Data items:

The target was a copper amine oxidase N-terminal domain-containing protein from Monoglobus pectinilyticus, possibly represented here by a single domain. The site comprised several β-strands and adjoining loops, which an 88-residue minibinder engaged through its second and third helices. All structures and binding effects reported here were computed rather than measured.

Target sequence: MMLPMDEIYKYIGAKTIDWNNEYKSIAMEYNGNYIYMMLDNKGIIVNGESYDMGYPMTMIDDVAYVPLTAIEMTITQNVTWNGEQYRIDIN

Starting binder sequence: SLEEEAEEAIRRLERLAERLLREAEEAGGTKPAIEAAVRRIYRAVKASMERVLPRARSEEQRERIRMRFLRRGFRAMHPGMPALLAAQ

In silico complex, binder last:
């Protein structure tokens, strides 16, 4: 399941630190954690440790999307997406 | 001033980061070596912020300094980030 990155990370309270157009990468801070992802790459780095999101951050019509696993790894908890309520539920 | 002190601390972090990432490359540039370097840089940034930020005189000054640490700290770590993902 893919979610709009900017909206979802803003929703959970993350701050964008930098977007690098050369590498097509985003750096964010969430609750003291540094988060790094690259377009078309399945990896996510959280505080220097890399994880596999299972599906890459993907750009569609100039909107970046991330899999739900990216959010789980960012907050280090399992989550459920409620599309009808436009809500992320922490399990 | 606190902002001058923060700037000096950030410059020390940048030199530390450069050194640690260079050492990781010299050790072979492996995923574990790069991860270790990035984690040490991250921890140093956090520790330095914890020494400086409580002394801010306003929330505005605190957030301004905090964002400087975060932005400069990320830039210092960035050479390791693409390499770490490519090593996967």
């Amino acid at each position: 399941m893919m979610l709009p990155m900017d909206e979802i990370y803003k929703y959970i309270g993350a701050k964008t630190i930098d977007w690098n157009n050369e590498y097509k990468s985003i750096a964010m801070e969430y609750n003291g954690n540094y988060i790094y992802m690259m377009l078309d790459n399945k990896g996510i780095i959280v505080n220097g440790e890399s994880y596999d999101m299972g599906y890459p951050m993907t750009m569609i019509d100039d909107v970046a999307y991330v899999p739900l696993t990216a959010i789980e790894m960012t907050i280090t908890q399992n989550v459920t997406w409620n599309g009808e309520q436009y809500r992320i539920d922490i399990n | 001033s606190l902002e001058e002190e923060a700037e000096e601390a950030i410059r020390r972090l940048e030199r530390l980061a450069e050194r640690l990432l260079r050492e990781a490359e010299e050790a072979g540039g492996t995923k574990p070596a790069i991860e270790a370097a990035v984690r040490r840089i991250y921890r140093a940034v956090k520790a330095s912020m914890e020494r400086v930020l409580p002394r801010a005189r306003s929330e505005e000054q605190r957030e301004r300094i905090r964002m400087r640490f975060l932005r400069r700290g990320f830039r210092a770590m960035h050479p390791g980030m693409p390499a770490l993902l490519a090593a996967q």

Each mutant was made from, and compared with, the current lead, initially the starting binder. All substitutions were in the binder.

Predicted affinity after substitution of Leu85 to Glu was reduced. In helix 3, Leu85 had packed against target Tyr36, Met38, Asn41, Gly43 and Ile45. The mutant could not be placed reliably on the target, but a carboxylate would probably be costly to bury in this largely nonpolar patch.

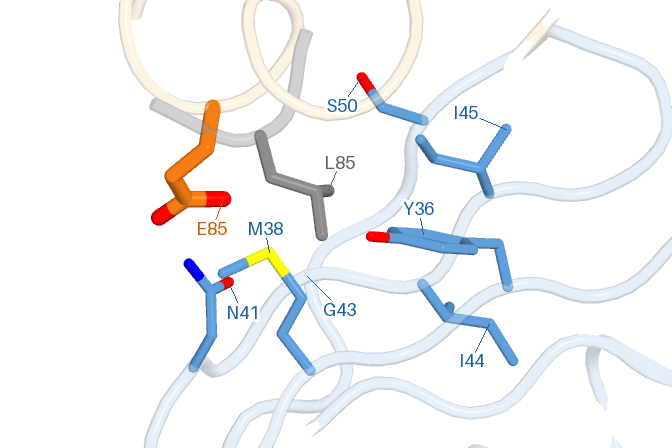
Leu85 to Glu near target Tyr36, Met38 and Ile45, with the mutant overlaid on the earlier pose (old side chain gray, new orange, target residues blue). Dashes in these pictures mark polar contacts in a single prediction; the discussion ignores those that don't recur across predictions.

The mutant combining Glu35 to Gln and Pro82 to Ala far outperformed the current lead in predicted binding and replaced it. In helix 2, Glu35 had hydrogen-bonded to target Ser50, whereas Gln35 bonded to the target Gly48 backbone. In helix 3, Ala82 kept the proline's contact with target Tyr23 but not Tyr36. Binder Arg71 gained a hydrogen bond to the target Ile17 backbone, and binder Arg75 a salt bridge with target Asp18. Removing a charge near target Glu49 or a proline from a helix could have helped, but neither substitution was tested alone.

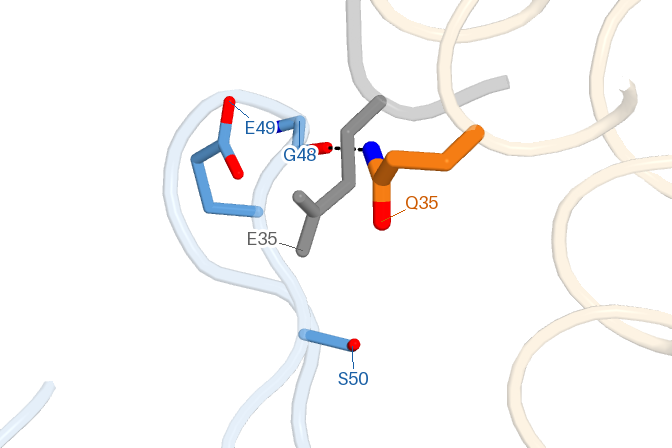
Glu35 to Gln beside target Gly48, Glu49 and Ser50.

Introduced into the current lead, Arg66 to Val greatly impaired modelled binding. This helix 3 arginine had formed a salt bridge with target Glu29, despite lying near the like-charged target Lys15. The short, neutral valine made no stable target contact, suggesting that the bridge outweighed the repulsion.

Exercise directions:
The records are above. How many lines in them contain the word "that"? Give the number alone.

Answer for the task:
2